Will Shetterly,
Dogland
(Tor, 1997)

Will Shetterly turns from the urban fantasy of his Borderlands books Elsewhere and Nevernever to Dogland, a much more complex and subtle work of mythic fiction.

Chris Nix is 4 when his family moves to Florida, where his parents, Luke and Susan, plan to build Dogland, a tourist attraction featuring every breed of dog recognized by the American Kennel Club. Their first friend is Artie Drake, the realtor who sells Luke the property in spite of a nasty encounter with a rattlesnake. Soon enough, other friends enter their lives: Maggie DeLyon, owner of the Fountain of Youth Motel; Gideon Shale, evangelical proprietor of a hamburger stand who dispenses quotes from the Bible and Shakespeare with his 19-cent burgers; Ethorne Hawkins, an elderly black cook; and Mayella, James and Seth, members of Ethorne's family.

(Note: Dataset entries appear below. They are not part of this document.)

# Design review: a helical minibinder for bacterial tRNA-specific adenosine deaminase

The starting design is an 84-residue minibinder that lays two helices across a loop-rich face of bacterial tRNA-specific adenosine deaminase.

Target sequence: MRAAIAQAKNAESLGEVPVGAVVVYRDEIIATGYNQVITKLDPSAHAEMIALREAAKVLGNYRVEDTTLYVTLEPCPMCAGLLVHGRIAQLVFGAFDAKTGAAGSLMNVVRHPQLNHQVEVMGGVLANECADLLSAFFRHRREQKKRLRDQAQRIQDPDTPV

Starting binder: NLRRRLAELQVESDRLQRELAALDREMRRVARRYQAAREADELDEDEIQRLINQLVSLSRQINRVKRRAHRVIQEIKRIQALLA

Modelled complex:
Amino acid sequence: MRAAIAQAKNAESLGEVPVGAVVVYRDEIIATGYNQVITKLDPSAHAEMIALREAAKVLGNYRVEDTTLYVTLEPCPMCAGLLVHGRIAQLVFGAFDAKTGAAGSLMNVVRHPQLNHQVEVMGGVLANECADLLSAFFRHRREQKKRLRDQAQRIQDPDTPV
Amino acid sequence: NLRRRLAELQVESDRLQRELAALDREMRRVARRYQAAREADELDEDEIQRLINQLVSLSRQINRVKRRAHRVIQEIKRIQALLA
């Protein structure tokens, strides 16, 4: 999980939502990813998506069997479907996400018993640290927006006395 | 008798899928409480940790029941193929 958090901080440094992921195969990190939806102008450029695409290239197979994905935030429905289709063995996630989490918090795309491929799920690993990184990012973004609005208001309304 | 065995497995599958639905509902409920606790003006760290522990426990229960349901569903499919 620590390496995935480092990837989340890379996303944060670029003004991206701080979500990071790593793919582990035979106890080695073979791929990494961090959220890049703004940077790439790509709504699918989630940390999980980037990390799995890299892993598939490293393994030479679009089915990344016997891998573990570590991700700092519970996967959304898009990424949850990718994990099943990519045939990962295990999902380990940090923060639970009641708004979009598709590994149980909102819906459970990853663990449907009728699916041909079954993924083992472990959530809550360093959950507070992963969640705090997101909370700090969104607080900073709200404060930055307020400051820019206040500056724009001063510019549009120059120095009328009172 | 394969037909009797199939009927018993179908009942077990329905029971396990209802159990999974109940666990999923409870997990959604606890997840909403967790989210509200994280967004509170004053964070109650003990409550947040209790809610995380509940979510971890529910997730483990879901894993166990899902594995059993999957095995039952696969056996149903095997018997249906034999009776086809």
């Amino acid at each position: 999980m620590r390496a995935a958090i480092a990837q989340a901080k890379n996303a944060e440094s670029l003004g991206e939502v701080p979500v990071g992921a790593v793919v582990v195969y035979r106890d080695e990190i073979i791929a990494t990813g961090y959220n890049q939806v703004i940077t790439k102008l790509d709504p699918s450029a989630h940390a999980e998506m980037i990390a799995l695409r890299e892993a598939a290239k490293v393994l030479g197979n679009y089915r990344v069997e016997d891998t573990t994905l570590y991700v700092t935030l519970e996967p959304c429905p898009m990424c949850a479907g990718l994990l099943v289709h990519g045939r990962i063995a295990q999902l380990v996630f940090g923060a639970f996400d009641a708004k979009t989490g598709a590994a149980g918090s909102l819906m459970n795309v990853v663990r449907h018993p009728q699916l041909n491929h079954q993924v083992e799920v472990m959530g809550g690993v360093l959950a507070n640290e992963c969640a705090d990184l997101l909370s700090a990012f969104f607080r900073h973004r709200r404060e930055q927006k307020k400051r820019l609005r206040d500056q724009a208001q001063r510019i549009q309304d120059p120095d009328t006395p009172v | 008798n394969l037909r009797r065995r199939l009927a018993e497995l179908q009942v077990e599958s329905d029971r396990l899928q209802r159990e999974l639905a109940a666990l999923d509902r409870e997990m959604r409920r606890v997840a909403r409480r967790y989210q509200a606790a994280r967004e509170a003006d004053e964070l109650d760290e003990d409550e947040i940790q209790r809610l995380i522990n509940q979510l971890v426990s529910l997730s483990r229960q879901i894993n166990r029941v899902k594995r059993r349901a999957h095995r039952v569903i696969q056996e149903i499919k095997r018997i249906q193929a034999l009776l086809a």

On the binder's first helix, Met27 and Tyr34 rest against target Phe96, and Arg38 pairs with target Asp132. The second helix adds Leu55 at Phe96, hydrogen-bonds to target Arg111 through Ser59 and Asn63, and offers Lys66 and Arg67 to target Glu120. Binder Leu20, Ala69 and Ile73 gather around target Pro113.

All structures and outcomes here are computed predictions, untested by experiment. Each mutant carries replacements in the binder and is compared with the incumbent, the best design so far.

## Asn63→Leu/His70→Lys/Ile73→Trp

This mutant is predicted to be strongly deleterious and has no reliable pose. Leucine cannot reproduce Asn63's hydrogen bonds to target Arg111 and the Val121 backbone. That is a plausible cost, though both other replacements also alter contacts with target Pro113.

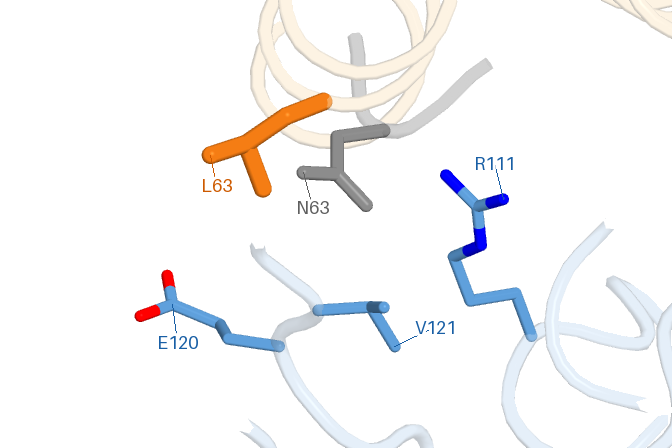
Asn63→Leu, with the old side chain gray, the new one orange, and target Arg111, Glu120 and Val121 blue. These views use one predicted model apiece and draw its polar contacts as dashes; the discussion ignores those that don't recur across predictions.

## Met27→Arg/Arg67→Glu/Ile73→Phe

Luke Nix practices colorblind hiring and refuses to segregate the restaurant that goes along with Dogland; consequently, he draws a lot of negative attention, particularly from the Ku Klux Klan. At the same time, Dogland seems blessed by some benevolent spirit, because it attracts a steady stream of visitors. Eventually, though, things start to go awry when local developer Nick Lumiere sets up a rival attraction and makes a bid for both the Fountain of Youth and Dogland properties. Lumiere is the kind of businessman who will stop at nothing and will use people to achieve his ends, but he does not count on the love and loyalty surrounding the Nix family.

Shetterly captures the childlike wonder in Chris' narrative; in his world, there is magic present everywhere. The story is multi-leveled: on one level, it is the story of three years in a family's life during a time of social turbulence and change, a not-quite-coming-of-age story. On another level, observant readers will see how this is a work of mythic fiction, and those versed in folklore are in for a treat. Shetterly works the mythic elements into the tale subtly, and it pays to be attentive to the details.

The characters are complex and well rounded, but I do have a slight problem with Chris as a 4-year-old narrator. While the story is obviously told by an adult looking back, Chris acts and responds like a child older than his age, as does his sister, Little Bit, who is a year younger. This, however, is a minor and subjective flaw; as Shetterly lived in Florida between the ages of 4 and 10 while his parents ran the real Dogland, I am loathe to question the quality of his memories.

Dogland is one of the more thoughtful and engrossing books I have read in quite some time, fresh and original with universal resonance.